Brief:
Only the lines holding the string "earlier" are needed; copy each of them from the data.
Data to process: Begin
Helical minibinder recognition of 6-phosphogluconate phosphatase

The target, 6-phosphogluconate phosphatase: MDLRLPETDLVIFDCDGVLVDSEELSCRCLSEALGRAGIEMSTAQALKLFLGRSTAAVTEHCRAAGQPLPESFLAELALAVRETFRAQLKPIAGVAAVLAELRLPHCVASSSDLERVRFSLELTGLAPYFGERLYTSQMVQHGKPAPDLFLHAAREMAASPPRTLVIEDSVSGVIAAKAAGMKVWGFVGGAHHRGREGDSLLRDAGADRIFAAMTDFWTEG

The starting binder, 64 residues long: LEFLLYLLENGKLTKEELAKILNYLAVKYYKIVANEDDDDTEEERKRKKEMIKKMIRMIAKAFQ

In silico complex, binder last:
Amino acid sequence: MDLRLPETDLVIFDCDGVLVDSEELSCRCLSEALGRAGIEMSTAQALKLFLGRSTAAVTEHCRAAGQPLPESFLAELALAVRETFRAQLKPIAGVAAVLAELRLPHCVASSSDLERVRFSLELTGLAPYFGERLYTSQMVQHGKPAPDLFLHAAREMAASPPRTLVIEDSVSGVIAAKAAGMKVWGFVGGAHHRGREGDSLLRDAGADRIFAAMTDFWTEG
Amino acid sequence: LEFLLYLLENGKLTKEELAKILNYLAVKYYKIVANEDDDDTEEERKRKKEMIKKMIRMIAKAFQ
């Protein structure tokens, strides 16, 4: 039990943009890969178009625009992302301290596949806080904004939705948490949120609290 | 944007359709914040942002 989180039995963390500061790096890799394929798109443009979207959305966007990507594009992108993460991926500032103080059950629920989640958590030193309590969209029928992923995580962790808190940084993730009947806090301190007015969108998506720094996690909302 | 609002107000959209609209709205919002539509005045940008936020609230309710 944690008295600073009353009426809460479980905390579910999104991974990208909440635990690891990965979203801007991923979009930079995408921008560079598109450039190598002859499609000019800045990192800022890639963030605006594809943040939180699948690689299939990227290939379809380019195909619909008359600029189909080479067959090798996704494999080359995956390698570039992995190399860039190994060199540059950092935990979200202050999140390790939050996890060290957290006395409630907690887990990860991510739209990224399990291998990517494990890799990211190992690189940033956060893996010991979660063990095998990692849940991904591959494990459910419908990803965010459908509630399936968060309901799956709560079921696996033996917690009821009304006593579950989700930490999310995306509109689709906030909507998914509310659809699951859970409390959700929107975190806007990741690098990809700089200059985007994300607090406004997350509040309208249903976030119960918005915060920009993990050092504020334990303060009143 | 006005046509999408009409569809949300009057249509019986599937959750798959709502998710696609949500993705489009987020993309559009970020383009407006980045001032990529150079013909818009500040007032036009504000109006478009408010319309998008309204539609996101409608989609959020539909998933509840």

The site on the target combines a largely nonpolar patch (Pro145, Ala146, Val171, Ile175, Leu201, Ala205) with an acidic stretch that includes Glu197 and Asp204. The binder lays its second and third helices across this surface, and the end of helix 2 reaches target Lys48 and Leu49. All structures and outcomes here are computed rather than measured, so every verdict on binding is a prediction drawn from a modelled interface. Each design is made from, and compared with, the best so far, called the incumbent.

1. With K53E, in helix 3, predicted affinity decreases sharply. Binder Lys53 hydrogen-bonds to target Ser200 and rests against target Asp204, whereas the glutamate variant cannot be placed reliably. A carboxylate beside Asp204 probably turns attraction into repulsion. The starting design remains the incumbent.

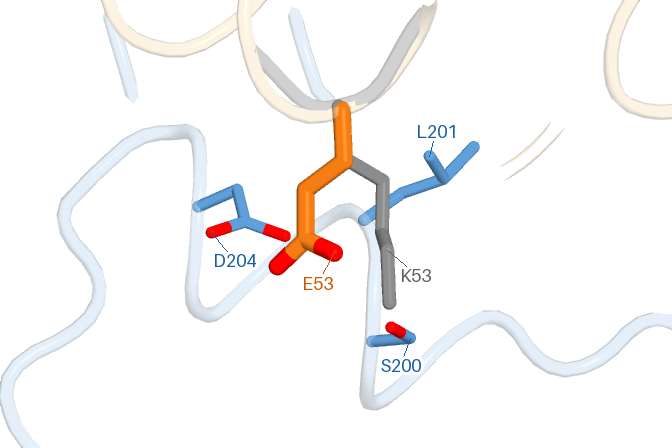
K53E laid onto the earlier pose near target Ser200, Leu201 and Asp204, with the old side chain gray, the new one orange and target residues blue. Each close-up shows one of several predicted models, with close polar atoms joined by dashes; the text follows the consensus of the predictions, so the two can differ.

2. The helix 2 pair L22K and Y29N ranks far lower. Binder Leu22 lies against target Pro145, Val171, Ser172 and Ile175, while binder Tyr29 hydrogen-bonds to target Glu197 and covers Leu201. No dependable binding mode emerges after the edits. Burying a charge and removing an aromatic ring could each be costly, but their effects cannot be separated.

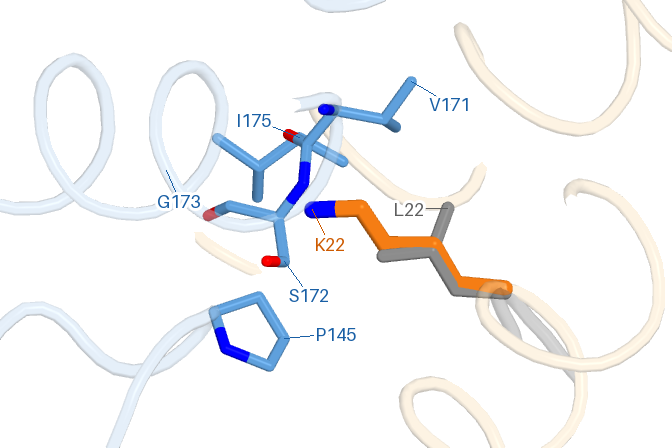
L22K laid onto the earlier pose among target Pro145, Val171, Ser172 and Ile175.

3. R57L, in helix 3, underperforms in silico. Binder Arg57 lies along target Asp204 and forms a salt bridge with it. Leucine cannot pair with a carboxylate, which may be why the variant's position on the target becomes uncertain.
Data to process: End
Completed task:
K53E laid onto the earlier pose near target Ser200, Leu201 and Asp204, with the old side chain gray, the new one orange and target residues blue. Each close-up shows one of several predicted models, with close polar atoms joined by dashes; the text follows the consensus of the predictions, so the two can differ.
L22K laid onto the earlier pose among target Pro145, Val171, Ser172 and Ile175.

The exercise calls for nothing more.